[Supplied records]
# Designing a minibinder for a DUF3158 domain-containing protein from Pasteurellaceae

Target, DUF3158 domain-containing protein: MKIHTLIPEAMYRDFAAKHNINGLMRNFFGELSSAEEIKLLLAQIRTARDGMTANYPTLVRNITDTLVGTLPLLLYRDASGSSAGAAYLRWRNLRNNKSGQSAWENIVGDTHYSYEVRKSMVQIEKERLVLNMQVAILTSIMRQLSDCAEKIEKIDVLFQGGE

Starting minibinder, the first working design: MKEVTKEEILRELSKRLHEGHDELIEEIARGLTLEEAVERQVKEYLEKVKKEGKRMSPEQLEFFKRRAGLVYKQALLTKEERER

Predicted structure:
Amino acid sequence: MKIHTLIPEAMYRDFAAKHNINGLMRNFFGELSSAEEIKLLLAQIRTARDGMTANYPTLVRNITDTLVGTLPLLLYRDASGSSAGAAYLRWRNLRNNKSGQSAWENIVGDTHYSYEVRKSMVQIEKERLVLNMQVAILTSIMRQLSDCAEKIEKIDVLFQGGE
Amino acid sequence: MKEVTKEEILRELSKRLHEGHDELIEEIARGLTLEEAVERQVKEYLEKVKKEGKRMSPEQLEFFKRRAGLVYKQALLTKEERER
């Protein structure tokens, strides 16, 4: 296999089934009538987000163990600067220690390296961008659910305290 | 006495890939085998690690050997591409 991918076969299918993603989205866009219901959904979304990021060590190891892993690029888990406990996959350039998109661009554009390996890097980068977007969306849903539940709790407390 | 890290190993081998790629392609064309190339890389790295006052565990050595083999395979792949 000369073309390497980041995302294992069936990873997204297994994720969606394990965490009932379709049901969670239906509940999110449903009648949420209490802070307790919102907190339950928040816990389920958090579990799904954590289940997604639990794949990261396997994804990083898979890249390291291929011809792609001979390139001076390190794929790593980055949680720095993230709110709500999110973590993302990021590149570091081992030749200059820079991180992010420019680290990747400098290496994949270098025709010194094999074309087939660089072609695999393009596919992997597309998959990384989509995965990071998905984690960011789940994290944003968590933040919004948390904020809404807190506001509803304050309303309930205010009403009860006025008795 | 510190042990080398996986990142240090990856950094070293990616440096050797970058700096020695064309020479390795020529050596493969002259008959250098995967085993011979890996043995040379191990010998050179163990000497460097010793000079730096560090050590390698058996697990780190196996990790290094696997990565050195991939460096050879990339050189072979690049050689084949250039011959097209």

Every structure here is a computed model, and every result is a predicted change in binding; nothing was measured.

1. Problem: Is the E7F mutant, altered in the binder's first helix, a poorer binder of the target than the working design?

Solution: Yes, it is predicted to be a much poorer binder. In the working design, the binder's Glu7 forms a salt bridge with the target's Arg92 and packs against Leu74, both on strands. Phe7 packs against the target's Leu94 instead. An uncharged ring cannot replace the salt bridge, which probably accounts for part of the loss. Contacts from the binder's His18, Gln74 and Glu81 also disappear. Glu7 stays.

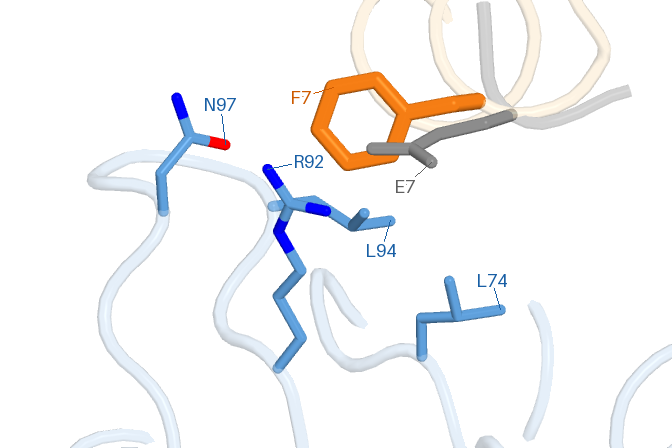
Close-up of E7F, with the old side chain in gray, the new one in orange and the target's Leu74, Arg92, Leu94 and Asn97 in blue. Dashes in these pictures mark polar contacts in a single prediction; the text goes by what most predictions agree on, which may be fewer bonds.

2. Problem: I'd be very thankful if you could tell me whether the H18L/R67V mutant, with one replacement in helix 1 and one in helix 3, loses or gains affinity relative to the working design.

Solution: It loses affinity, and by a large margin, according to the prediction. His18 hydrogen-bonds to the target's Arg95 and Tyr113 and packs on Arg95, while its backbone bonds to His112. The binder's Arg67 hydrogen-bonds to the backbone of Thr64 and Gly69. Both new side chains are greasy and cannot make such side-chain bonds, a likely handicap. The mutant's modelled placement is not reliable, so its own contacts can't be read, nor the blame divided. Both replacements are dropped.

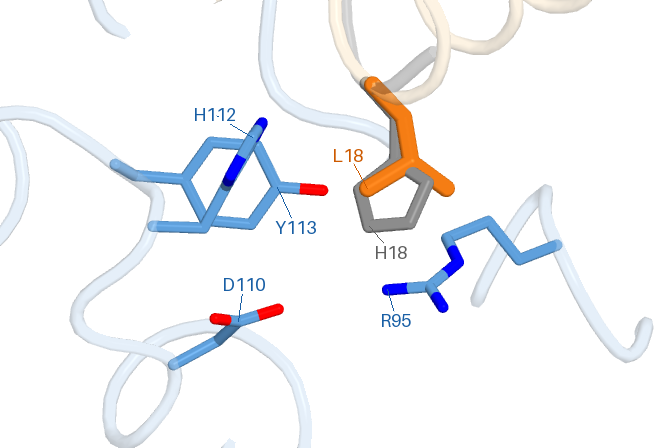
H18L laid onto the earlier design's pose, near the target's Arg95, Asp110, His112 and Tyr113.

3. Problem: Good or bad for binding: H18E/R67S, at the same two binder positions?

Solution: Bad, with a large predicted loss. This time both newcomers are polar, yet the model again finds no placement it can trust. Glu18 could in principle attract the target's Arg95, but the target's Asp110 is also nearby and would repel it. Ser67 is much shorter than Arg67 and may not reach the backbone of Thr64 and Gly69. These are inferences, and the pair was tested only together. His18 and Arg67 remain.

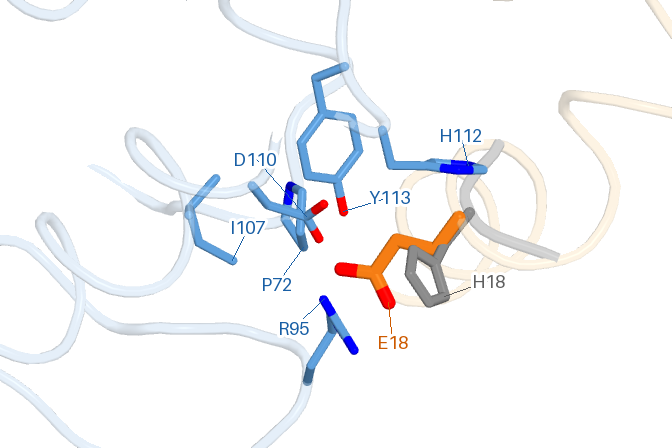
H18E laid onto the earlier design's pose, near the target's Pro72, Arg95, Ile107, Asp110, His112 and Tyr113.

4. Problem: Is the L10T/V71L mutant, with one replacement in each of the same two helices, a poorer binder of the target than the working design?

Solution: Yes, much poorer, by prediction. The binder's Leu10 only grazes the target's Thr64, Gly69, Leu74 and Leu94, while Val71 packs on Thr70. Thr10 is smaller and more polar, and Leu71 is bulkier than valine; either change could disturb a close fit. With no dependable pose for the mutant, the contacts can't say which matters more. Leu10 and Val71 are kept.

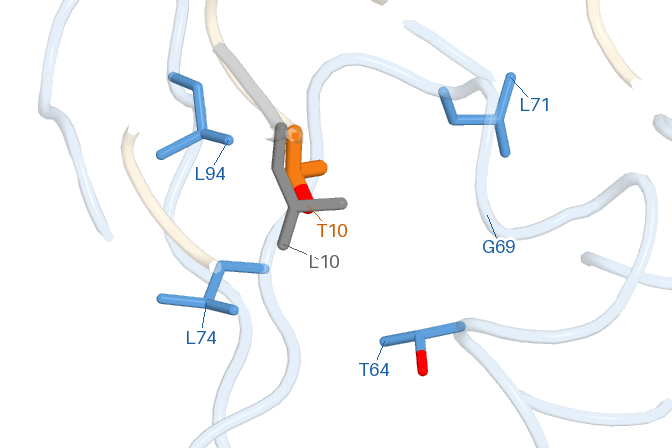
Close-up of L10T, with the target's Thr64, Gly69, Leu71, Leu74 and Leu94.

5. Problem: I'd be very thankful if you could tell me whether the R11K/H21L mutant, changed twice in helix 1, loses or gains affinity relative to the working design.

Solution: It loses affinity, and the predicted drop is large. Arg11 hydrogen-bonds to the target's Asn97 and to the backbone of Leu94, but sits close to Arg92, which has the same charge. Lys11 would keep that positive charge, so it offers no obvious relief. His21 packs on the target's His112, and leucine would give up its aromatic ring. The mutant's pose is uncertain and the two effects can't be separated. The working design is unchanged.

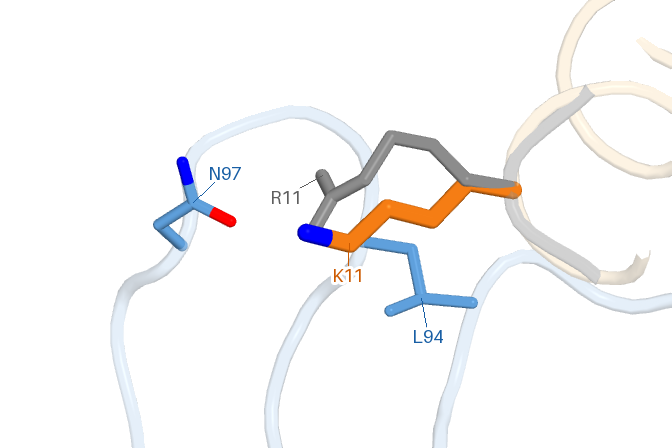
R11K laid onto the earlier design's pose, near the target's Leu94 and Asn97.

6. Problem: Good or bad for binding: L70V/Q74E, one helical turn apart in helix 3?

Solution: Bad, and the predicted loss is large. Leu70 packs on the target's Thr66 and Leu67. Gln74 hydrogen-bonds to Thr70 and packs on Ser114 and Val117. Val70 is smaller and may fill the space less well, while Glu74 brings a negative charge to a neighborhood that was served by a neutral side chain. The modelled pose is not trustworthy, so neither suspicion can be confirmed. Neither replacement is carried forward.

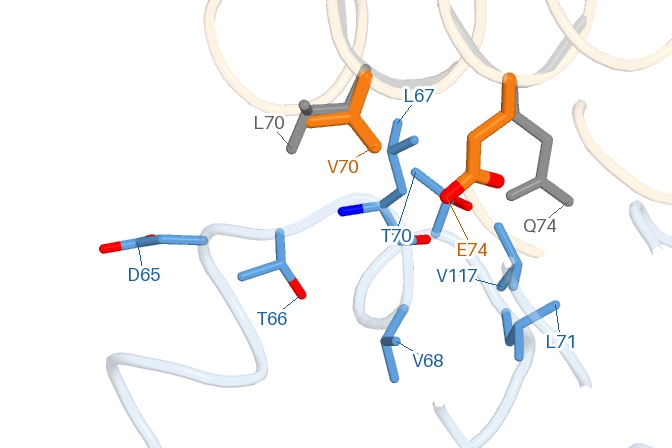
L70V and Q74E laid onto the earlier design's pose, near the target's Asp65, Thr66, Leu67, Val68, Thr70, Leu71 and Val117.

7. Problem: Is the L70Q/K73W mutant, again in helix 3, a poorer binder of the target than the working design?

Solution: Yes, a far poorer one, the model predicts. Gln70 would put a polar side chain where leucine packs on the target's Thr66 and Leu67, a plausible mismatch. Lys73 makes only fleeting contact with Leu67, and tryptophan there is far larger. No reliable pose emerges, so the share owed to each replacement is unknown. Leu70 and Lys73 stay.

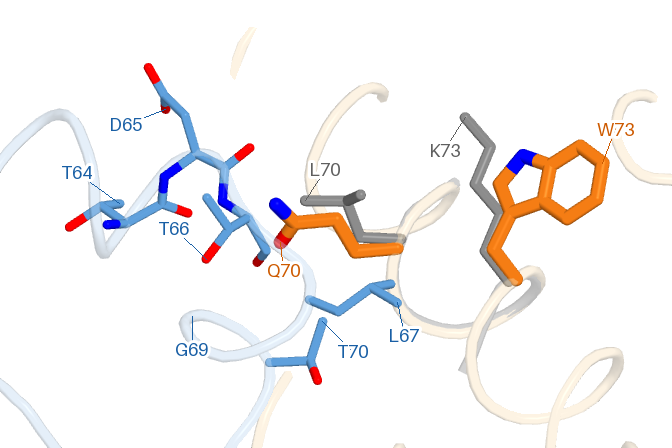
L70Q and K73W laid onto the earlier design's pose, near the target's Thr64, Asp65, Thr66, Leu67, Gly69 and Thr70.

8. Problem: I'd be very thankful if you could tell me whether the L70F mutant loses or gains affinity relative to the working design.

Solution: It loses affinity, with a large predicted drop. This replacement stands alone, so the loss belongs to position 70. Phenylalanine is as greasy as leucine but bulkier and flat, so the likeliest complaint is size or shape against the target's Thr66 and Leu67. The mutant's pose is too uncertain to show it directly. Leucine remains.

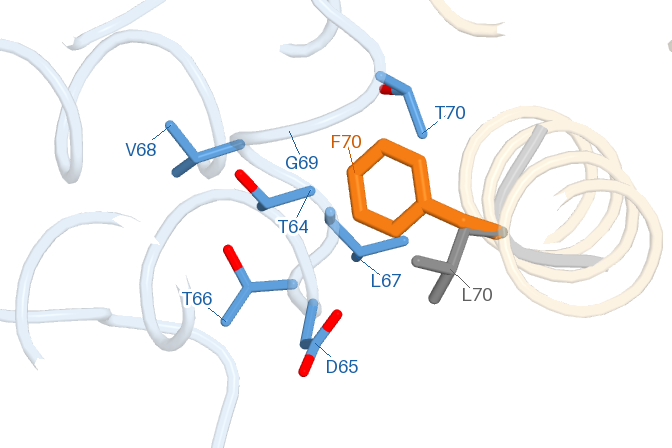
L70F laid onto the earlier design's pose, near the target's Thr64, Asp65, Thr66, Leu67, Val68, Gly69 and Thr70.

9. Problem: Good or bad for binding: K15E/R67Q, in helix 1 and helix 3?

[What needs to be done]
If a picture sits between the line containing "R11K laid onto" and the line containing "7. Problem: Is", leave it out, and return the lines of that range above exactly, both ends included.

[Exercise output]
R11K laid onto the earlier design's pose, near the target's Leu94 and Asn97.

6. Problem: Good or bad for binding: L70V/Q74E, one helical turn apart in helix 3?

Solution: Bad, and the predicted loss is large. Leu70 packs on the target's Thr66 and Leu67. Gln74 hydrogen-bonds to Thr70 and packs on Ser114 and Val117. Val70 is smaller and may fill the space less well, while Glu74 brings a negative charge to a neighborhood that was served by a neutral side chain. The modelled pose is not trustworthy, so neither suspicion can be confirmed. Neither replacement is carried forward.

L70V and Q74E laid onto the earlier design's pose, near the target's Asp65, Thr66, Leu67, Val68, Thr70, Leu71 and Val117.

7. Problem: Is the L70Q/K73W mutant, again in helix 3, a poorer binder of the target than the working design?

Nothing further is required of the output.